THERMODYNAMICS PROBLEM SOLVING TUTORIALS

A major goal is to help you learn how to solve engineering problems that involve thermodynamic principles. To maximize the results of your efforts, it is necessary to develop a systematic approach. You must think carefully about your solutions and avoid the temptation of starting problems in the middle by selecting some seemingly appropriate equation, substituting in numbers, and quickly “punching up” a result on your calculator.

Such a haphazard problem-solving approach can lead to difficulties as problems become more complicated. Accordingly, we strongly recommend that problem solutions be organized using the five steps in the box below.

1. Known:
State briefly in your own words what is known. This requires that you read the problem carefully and think about it.

2. Find:
State concisely in your own words what is to be determined.

3. Schematic and Given Data:
Draw a sketch of the system to be considered. Decide whether a closed system or control volume is appropriate for the analysis, and then carefully identify the boundary. Label the diagram with relevant information from the problem statement.

Record all property values you are given or anticipate may be required for subsequent calculations. Sketch appropriate property diagrams, locating key state points and indicating, if possible, the processes executed by the system.

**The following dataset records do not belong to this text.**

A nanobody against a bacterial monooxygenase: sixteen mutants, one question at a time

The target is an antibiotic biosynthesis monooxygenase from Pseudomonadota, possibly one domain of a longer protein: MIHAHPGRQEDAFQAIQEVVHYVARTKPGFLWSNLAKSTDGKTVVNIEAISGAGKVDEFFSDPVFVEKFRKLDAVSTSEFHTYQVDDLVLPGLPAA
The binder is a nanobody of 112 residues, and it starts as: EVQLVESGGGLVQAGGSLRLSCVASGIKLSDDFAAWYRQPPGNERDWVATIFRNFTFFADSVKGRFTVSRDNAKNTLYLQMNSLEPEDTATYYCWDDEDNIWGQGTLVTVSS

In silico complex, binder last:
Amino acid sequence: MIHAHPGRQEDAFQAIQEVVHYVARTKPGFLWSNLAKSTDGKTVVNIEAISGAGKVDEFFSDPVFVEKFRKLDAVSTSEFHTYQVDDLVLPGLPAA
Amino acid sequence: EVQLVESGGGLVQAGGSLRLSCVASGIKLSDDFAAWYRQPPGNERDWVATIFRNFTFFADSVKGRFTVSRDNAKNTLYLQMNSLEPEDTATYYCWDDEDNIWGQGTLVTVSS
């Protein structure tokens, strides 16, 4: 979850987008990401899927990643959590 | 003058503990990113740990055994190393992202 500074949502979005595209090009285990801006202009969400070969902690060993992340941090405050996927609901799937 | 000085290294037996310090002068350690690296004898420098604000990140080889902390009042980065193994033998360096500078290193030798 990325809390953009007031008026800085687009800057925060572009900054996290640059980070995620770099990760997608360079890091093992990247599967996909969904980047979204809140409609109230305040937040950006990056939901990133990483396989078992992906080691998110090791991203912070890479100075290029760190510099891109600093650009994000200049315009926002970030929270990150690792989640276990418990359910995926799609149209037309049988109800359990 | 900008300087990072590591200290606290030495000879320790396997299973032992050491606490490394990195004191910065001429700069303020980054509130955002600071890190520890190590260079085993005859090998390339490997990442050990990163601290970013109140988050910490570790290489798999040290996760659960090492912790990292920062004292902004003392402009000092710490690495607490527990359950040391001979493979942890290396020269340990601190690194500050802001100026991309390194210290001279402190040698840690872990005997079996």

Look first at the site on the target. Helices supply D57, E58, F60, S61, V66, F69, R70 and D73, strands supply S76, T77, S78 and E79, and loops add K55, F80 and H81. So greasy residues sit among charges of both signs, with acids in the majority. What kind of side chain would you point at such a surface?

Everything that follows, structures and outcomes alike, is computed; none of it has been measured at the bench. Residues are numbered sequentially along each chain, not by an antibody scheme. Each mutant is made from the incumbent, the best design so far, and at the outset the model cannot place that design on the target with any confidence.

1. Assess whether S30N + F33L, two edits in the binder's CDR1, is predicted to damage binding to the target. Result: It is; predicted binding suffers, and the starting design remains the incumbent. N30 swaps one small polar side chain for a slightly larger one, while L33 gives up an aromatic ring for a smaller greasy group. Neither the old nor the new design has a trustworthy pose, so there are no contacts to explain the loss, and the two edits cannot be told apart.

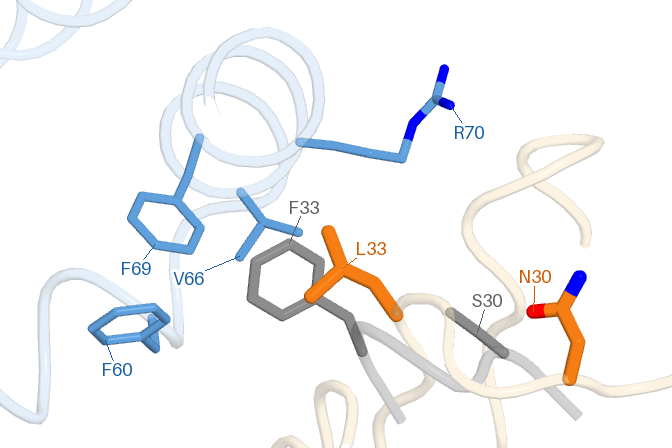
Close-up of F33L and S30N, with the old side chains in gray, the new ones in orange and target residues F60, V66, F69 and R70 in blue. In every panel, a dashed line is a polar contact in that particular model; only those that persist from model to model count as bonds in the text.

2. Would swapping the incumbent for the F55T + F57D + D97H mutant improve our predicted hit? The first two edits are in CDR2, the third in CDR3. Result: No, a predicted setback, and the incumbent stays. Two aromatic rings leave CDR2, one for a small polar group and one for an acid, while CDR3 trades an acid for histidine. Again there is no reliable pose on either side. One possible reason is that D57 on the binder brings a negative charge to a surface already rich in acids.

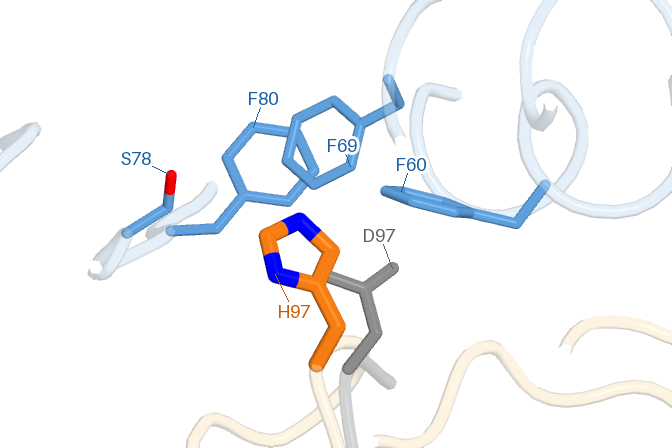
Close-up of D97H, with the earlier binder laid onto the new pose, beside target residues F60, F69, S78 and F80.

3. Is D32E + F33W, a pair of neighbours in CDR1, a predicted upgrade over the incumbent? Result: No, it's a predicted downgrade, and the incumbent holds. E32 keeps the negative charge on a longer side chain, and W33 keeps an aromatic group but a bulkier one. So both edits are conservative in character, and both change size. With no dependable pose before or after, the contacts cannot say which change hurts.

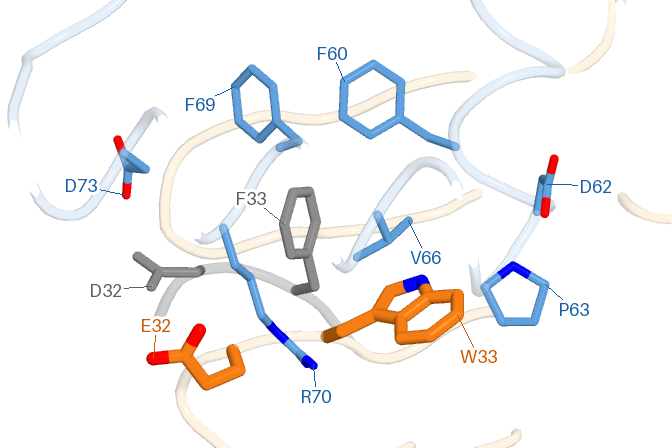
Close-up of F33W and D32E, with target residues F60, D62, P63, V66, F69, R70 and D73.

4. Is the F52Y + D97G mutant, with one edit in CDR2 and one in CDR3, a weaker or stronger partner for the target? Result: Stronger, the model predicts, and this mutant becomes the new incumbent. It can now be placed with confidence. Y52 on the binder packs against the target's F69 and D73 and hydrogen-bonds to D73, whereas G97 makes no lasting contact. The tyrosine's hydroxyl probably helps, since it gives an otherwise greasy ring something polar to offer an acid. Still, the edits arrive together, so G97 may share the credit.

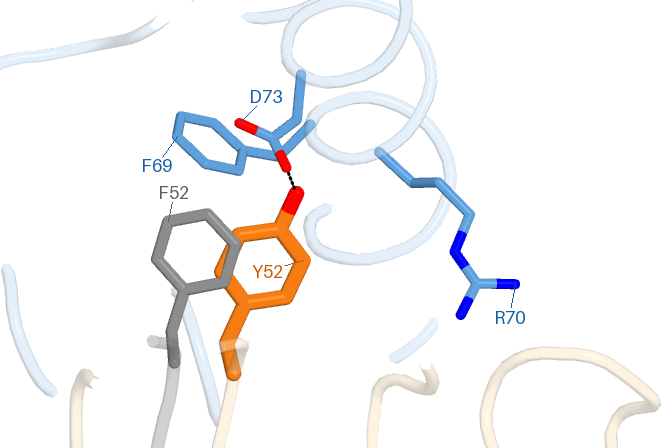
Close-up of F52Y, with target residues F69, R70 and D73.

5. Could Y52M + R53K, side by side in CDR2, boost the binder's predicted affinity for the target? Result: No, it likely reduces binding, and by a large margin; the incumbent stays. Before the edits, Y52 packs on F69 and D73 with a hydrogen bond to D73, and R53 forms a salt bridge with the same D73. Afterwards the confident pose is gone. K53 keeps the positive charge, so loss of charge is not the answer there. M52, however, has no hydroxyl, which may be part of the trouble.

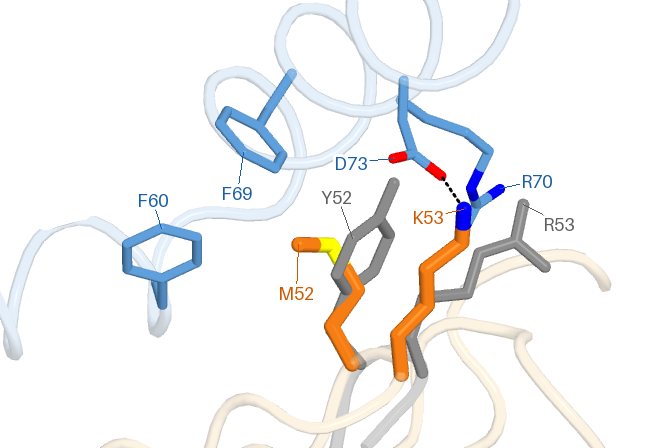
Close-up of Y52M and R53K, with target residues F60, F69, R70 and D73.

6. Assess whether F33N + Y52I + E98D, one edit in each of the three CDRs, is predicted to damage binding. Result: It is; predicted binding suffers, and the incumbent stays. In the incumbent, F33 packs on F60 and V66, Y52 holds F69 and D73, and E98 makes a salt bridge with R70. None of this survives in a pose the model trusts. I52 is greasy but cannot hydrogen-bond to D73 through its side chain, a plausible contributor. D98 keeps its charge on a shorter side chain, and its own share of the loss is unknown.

The importance of good sketches of the system and property diagrams cannot be overemphasized. They are often instrumental in enabling you to think clearly about the problem.

4. Assumptions:
To form a record of how you model the problem, list all simplifying assumptions and idealizations made to reduce it to one that is manageable. Sometimes this information also can be noted on the sketches of the previous step.

5. Analysis:
Using your assumptions and idealizations, reduce the appropriate governing equations and relationships to forms that will produce the desired results. It is advisable to work with equations as long as possible before substituting numerical data.

When the equations are reduced to final forms, consider them to determine what additional data may be required. Identify the tables, charts, or property equations that provide the required values. Additional property diagram sketches may be helpful at this point to clarify states and processes.

When all equations and data are in hand, substitute numerical values into the equations. Carefully check that a consistent and appropriate set of units is being employed. Then perform the needed calculations.

Finally, consider whether the magnitudes of the numerical values are reasonable and the algebraic signs associated with the numerical values are correct.

Indeed, as a particular solution evolves you may have to return to an earlier step and revise it in light of a better understanding of the problem. For example, it might be necessary to add or delete an assumption, revise a sketch, determine additional property data, and so on.